══ Material supplied ══

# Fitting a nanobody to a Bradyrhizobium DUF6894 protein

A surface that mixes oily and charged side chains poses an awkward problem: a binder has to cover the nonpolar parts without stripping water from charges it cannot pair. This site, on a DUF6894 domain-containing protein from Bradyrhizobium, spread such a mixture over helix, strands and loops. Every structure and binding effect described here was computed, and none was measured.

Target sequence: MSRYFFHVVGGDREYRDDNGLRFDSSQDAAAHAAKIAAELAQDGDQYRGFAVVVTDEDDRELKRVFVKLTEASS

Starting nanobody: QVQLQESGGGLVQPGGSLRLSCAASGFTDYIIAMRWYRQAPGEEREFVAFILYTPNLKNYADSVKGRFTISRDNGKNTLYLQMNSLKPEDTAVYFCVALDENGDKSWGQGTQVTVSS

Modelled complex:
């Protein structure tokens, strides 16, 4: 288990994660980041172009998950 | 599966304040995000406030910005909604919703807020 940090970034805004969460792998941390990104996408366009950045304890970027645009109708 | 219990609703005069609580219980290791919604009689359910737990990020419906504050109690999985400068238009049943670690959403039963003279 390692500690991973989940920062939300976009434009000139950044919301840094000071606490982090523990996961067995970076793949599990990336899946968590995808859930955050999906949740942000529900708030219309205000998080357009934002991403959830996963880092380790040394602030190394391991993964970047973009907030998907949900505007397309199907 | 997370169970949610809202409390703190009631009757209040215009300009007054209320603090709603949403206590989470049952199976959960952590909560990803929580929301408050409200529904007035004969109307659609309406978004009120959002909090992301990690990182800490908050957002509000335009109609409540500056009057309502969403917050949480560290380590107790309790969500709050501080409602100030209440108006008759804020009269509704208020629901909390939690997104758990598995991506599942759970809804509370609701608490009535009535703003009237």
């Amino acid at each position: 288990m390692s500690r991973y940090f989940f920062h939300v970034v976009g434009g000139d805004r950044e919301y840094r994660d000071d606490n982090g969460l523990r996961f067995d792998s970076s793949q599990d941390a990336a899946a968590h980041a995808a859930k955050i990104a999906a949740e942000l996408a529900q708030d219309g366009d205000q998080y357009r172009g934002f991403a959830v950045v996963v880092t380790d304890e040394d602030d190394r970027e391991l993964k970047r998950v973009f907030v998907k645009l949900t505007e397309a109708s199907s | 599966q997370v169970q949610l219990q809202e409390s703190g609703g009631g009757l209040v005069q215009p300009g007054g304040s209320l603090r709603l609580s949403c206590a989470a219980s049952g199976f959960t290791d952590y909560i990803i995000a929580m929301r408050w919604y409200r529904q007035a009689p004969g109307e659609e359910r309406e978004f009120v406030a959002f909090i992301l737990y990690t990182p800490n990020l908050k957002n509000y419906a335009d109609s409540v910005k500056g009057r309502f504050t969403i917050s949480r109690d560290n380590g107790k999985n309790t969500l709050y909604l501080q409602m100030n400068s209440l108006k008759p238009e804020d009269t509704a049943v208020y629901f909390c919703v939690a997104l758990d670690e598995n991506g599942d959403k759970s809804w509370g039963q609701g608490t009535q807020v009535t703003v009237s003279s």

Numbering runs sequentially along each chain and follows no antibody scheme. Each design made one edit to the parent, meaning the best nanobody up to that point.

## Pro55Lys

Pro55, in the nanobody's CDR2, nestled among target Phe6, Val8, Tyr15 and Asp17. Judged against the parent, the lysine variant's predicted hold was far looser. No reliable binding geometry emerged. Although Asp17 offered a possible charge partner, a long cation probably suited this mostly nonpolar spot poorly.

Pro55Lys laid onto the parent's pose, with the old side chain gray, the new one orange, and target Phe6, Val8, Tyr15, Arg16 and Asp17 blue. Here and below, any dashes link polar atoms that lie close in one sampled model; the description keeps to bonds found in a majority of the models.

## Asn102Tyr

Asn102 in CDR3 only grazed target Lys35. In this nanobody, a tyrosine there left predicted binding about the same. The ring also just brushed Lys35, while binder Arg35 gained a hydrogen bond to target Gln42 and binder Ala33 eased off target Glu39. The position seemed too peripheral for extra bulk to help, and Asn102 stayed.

═══

- **Your goal**
Everything in the records is to be copied exactly.

- **Answer below**
# Fitting a nanobody to a Bradyrhizobium DUF6894 protein

A surface that mixes oily and charged side chains poses an awkward problem: a binder has to cover the nonpolar parts without stripping water from charges it cannot pair. This site, on a DUF6894 domain-containing protein from Bradyrhizobium, spread such a mixture over helix, strands and loops. Every structure and binding effect described here was computed, and none was measured.

Target sequence: MSRYFFHVVGGDREYRDDNGLRFDSSQDAAAHAAKIAAELAQDGDQYRGFAVVVTDEDDRELKRVFVKLTEASS

Starting nanobody: QVQLQESGGGLVQPGGSLRLSCAASGFTDYIIAMRWYRQAPGEEREFVAFILYTPNLKNYADSVKGRFTISRDNGKNTLYLQMNSLKPEDTAVYFCVALDENGDKSWGQGTQVTVSS

Modelled complex:
């Protein structure tokens, strides 16, 4: 288990994660980041172009998950 | 599966304040995000406030910005909604919703807020 940090970034805004969460792998941390990104996408366009950045304890970027645009109708 | 219990609703005069609580219980290791919604009689359910737990990020419906504050109690999985400068238009049943670690959403039963003279 390692500690991973989940920062939300976009434009000139950044919301840094000071606490982090523990996961067995970076793949599990990336899946968590995808859930955050999906949740942000529900708030219309205000998080357009934002991403959830996963880092380790040394602030190394391991993964970047973009907030998907949900505007397309199907 | 997370169970949610809202409390703190009631009757209040215009300009007054209320603090709603949403206590989470049952199976959960952590909560990803929580929301408050409200529904007035004969109307659609309406978004009120959002909090992301990690990182800490908050957002509000335009109609409540500056009057309502969403917050949480560290380590107790309790969500709050501080409602100030209440108006008759804020009269509704208020629901909390939690997104758990598995991506599942759970809804509370609701608490009535009535703003009237």
């Amino acid at each position: 288990m390692s500690r991973y940090f989940f920062h939300v970034v976009g434009g000139d805004r950044e919301y840094r994660d000071d606490n982090g969460l523990r996961f067995d792998s970076s793949q599990d941390a990336a899946a968590h980041a995808a859930k955050i990104a999906a949740e942000l996408a529900q708030d219309g366009d205000q998080y357009r172009g934002f991403a959830v950045v996963v880092t380790d304890e040394d602030d190394r970027e391991l993964k970047r998950v973009f907030v998907k645009l949900t505007e397309a109708s199907s | 599966q997370v169970q949610l219990q809202e409390s703190g609703g009631g009757l209040v005069q215009p300009g007054g304040s209320l603090r709603l609580s949403c206590a989470a219980s049952g199976f959960t290791d952590y909560i990803i995000a929580m929301r408050w919604y409200r529904q007035a009689p004969g109307e659609e359910r309406e978004f009120v406030a959002f909090i992301l737990y990690t990182p800490n990020l908050k957002n509000y419906a335009d109609s409540v910005k500056g009057r309502f504050t969403i917050s949480r109690d560290n380590g107790k999985n309790t969500l709050y909604l501080q409602m100030n400068s209440l108006k008759p238009e804020d009269t509704a049943v208020y629901f909390c919703v939690a997104l758990d670690e598995n991506g599942d959403k759970s809804w509370g039963q609701g608490t009535q807020v009535t703003v009237s003279s």

Numbering runs sequentially along each chain and follows no antibody scheme. Each design made one edit to the parent, meaning the best nanobody up to that point.

## Pro55Lys

Pro55, in the nanobody's CDR2, nestled among target Phe6, Val8, Tyr15 and Asp17. Judged against the parent, the lysine variant's predicted hold was far looser. No reliable binding geometry emerged. Although Asp17 offered a possible charge partner, a long cation probably suited this mostly nonpolar spot poorly.

Pro55Lys laid onto the parent's pose, with the old side chain gray, the new one orange, and target Phe6, Val8, Tyr15, Arg16 and Asp17 blue. Here and below, any dashes link polar atoms that lie close in one sampled model; the description keeps to bonds found in a majority of the models.

## Asn102Tyr

Asn102 in CDR3 only grazed target Lys35. In this nanobody, a tyrosine there left predicted binding about the same. The ring also just brushed Lys35, while binder Arg35 gained a hydrogen bond to target Gln42 and binder Ala33 eased off target Glu39. The position seemed too peripheral for extra bulk to help, and Asn102 stayed.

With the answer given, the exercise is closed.